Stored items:
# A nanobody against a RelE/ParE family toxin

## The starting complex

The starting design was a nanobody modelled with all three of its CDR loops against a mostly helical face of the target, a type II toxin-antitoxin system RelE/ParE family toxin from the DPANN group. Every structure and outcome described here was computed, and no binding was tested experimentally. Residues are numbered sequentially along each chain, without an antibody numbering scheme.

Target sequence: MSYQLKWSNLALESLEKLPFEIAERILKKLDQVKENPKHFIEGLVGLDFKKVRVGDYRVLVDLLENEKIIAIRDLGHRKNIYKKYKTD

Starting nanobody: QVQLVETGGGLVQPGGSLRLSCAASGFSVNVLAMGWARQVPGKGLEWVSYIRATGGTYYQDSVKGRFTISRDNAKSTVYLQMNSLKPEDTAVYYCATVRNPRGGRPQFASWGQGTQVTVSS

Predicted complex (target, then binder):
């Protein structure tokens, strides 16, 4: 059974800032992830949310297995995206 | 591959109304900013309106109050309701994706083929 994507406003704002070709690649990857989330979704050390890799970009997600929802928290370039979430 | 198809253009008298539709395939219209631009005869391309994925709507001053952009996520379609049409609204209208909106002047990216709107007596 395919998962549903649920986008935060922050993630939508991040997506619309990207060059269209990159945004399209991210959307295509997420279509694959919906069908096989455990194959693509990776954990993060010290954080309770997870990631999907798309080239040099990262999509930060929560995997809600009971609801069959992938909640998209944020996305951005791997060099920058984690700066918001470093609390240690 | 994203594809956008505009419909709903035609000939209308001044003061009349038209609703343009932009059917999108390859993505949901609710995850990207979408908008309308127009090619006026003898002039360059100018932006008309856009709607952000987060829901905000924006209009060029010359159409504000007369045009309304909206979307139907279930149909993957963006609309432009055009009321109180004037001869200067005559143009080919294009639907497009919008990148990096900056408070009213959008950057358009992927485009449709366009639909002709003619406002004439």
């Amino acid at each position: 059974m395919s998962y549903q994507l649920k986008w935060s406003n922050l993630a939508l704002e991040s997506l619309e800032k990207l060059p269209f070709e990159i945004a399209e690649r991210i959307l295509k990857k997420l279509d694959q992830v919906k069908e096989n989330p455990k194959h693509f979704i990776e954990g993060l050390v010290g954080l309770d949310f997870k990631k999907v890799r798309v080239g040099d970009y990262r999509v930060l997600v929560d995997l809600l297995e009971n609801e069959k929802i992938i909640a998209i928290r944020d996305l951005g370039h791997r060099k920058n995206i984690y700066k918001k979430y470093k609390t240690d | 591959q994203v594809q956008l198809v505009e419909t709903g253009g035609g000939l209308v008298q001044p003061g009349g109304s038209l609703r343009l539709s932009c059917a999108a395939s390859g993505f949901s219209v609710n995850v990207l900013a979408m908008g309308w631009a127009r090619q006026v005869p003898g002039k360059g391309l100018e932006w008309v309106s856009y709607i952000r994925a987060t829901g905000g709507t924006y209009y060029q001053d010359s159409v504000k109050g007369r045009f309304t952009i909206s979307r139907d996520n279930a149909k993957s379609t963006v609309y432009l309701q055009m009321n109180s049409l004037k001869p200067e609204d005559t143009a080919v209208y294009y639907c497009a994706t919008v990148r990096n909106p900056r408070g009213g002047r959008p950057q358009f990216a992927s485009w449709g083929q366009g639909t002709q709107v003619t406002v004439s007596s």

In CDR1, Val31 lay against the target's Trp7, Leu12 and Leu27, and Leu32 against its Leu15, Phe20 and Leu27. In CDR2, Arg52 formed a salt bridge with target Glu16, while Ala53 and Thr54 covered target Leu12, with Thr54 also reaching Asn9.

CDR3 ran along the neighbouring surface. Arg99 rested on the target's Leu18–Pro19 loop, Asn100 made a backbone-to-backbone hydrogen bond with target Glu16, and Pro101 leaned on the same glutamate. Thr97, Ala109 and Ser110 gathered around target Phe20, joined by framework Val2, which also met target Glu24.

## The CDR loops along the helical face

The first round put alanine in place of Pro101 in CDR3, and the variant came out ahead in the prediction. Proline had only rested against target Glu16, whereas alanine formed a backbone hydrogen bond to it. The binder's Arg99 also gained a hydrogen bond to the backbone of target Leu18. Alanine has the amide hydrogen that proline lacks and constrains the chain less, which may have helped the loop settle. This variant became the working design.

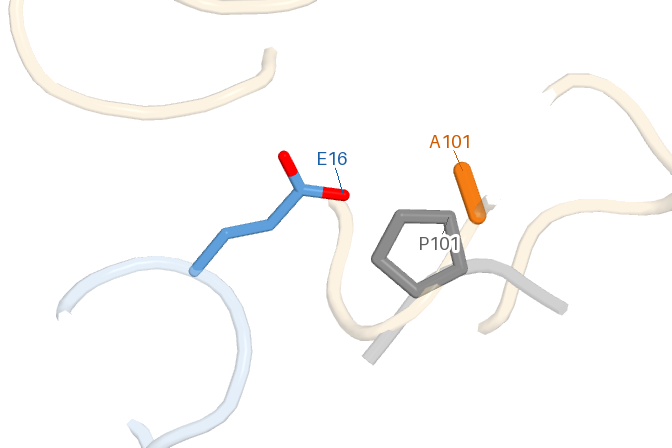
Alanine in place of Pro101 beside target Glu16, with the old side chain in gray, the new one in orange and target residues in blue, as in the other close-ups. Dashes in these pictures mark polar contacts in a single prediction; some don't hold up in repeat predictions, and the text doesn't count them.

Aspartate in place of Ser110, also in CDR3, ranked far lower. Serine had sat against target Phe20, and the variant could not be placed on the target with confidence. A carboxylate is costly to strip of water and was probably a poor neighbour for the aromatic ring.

[AIM OF THE TASK] Nothing but the lines from the top of the records down to the line with "## The starting complex" belongs in the answer; repeat them exactly.

[ANSWER SPACE]
# A nanobody against a RelE/ParE family toxin

## The starting complex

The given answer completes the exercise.